Many-Body Effects Determine the Propensity of Halides for the Air-Water Interface.

Water's high polarity makes it a unique solvent for salts, where the nature and concentration of electrolytes at the surface are crucial. These factors significantly influence the hydration structure and reactivity of the solution. A detailed molecular-level understanding of the hydration properties of halide ions is essential to elucidate various environmental, industrial, and physiological processes. The hydration of halides is driven by the subtle interplay between ion-water and water-water interactions, which becomes increasingly significant near interfaces where ions undergo desolvation. These interactions must be captured accurately to predict the behavior of ions from gas phase to condensed phase. In this study, we employ our data-driven many-body energy (MB-nrg) potentials, trained on "gold-standard" coupled-cluster, CCSD(T), reference data to investigate the behavior of halides at the water surface.

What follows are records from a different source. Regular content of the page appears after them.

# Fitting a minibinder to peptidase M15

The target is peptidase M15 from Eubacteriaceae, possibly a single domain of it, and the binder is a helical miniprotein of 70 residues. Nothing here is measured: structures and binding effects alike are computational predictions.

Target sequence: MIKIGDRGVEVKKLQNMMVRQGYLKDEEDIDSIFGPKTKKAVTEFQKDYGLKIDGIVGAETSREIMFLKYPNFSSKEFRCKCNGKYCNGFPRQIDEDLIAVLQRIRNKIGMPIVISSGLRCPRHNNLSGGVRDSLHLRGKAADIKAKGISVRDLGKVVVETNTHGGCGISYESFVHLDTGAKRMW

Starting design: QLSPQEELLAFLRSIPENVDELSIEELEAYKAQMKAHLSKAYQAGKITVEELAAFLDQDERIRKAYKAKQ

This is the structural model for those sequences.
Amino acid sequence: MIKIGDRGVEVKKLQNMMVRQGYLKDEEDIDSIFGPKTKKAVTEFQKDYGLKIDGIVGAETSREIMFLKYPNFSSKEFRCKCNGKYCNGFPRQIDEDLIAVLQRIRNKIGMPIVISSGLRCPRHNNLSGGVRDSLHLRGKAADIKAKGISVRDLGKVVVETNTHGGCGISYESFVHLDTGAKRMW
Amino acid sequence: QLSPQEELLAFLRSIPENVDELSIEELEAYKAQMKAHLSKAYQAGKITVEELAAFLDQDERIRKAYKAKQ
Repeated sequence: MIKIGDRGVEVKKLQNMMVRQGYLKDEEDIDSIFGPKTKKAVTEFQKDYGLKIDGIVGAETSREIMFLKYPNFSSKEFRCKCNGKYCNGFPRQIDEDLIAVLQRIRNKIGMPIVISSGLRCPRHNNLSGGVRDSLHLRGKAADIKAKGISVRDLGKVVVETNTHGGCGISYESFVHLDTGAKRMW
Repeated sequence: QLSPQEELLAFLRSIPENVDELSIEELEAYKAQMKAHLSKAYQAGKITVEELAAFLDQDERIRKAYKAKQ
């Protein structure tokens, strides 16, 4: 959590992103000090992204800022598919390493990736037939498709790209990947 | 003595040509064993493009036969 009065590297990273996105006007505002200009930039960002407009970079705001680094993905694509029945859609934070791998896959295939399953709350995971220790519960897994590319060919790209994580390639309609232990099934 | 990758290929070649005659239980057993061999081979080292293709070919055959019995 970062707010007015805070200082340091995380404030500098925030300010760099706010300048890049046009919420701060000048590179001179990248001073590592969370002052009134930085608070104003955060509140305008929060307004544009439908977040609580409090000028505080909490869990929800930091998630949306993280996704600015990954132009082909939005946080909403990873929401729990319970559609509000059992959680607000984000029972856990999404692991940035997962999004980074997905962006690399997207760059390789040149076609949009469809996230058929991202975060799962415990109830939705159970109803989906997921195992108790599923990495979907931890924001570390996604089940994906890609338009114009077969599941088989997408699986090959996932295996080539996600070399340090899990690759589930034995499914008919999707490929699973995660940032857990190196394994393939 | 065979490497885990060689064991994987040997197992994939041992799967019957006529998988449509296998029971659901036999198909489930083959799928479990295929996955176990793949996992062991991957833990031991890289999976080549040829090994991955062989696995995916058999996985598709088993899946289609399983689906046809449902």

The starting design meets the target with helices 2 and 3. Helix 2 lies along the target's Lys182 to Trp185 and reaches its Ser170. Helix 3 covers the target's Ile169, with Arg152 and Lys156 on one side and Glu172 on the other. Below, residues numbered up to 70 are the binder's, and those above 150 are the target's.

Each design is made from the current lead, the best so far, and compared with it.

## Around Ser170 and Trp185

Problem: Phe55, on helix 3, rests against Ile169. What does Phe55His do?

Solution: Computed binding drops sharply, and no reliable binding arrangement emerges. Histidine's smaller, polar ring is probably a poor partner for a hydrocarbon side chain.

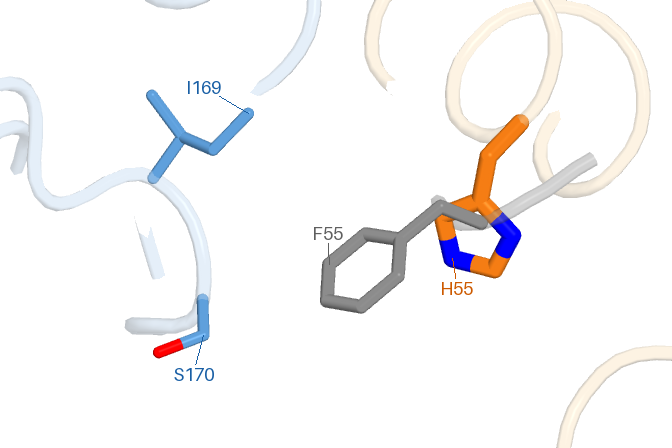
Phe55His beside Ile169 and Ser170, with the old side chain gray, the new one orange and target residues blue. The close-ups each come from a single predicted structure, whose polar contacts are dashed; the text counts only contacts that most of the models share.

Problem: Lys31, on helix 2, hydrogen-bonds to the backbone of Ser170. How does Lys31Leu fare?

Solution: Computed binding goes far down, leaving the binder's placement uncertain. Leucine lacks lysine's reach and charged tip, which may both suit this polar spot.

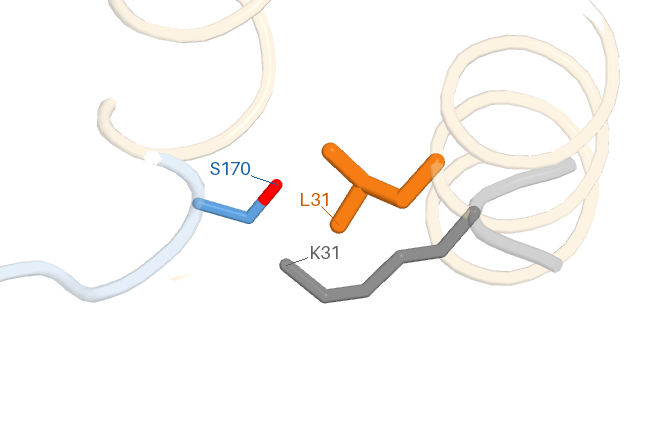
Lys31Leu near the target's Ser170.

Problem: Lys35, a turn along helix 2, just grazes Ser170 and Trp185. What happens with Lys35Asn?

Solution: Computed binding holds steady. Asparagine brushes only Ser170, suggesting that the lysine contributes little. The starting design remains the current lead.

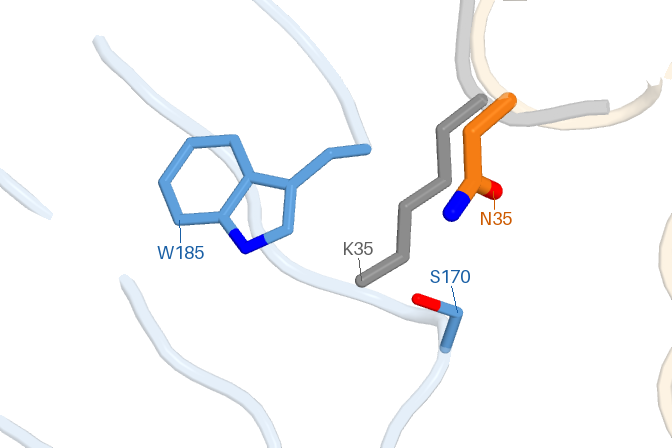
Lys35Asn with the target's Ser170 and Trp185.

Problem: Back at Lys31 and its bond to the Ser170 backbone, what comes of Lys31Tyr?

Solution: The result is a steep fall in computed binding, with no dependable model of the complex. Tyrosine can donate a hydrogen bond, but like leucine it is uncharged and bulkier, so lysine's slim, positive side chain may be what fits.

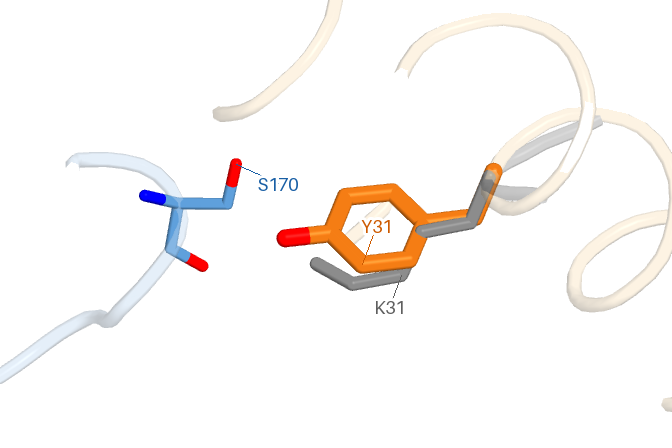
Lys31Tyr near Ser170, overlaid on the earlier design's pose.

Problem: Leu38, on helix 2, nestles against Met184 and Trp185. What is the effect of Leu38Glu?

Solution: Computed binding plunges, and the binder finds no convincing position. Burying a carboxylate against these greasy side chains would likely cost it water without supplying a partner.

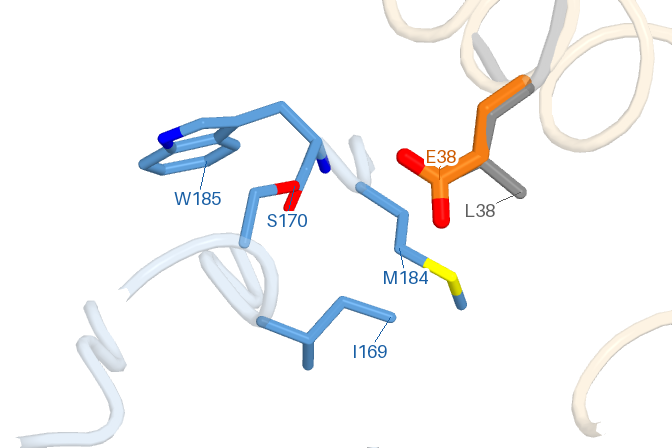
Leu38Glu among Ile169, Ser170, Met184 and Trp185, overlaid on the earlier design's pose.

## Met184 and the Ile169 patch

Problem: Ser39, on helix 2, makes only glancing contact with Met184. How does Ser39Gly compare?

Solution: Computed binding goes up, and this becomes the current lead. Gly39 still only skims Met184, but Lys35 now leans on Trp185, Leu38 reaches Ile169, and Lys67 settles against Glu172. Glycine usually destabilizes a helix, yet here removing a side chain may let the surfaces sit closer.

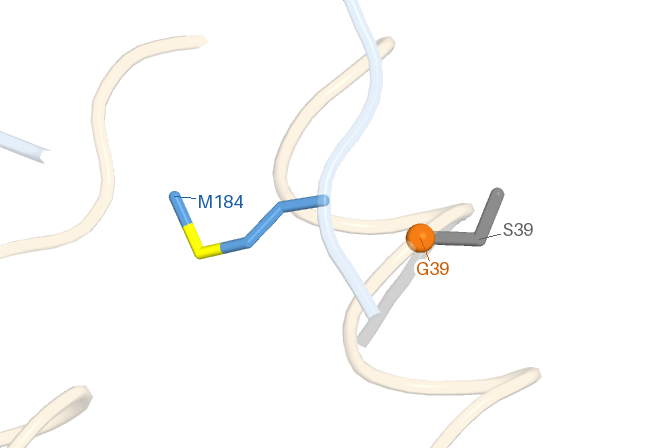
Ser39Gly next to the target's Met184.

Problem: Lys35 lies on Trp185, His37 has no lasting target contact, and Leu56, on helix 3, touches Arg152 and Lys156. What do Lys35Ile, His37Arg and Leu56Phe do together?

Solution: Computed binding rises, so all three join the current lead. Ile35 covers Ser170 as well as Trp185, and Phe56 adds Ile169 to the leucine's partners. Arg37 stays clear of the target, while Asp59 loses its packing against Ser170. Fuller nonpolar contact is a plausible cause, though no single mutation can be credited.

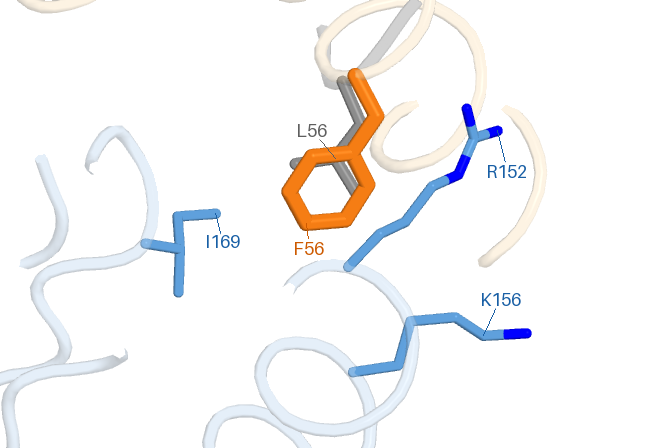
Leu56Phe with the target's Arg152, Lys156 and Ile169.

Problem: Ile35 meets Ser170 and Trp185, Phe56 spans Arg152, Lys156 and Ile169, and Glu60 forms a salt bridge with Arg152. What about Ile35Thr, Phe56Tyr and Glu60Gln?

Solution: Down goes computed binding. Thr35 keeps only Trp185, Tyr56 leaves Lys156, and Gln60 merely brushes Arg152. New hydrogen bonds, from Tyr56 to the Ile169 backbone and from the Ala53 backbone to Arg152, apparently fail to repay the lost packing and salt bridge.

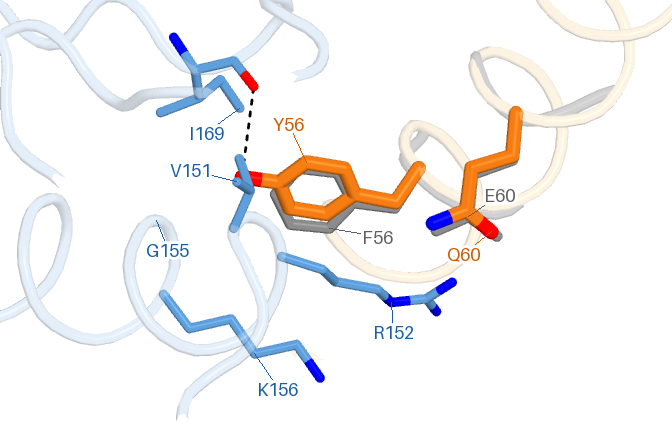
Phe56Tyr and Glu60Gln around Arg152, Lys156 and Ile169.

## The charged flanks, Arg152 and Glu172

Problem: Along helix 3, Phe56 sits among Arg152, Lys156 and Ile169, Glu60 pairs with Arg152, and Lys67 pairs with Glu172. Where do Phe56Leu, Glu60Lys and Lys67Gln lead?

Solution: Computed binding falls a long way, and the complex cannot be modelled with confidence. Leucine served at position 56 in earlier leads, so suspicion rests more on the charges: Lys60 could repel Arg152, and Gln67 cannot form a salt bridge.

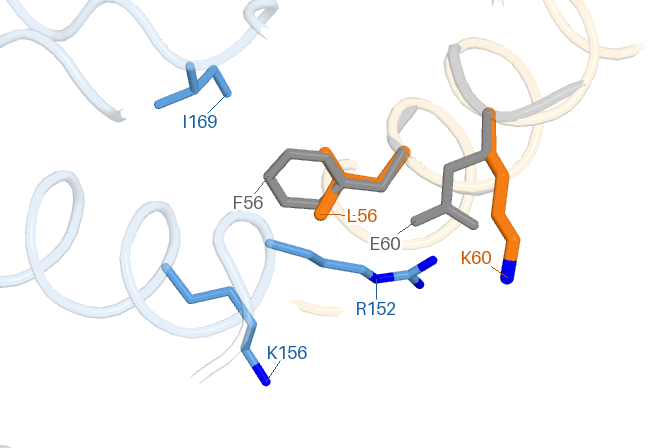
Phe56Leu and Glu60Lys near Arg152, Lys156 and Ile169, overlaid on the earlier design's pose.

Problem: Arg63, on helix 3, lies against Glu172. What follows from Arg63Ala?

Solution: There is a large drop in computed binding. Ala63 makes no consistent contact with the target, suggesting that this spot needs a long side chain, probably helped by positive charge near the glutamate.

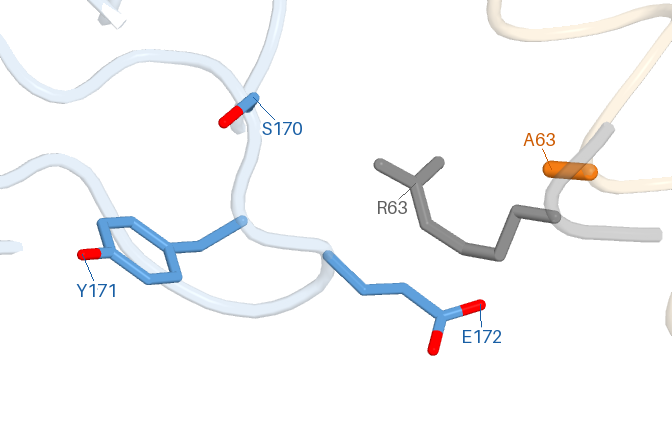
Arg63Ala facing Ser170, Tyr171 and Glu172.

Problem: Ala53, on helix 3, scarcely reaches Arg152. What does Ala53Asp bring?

Here, we leverage the accuracy of the MB-nrg potentials in combination with enhanced-sampling methods to explore the surface propensity of halide ions at the air-water interface. Our simulations reveal that the subtle balance between ion-water and water-water many-body effects dictates the propensity of different halides for the water surface. Contrary to previous studies carried out with polarizable models, our MB-nrg simulations show that only iodide is slightly present at the air-water interface, with an adsorption free energy effectively comparable to thermal fluctuations.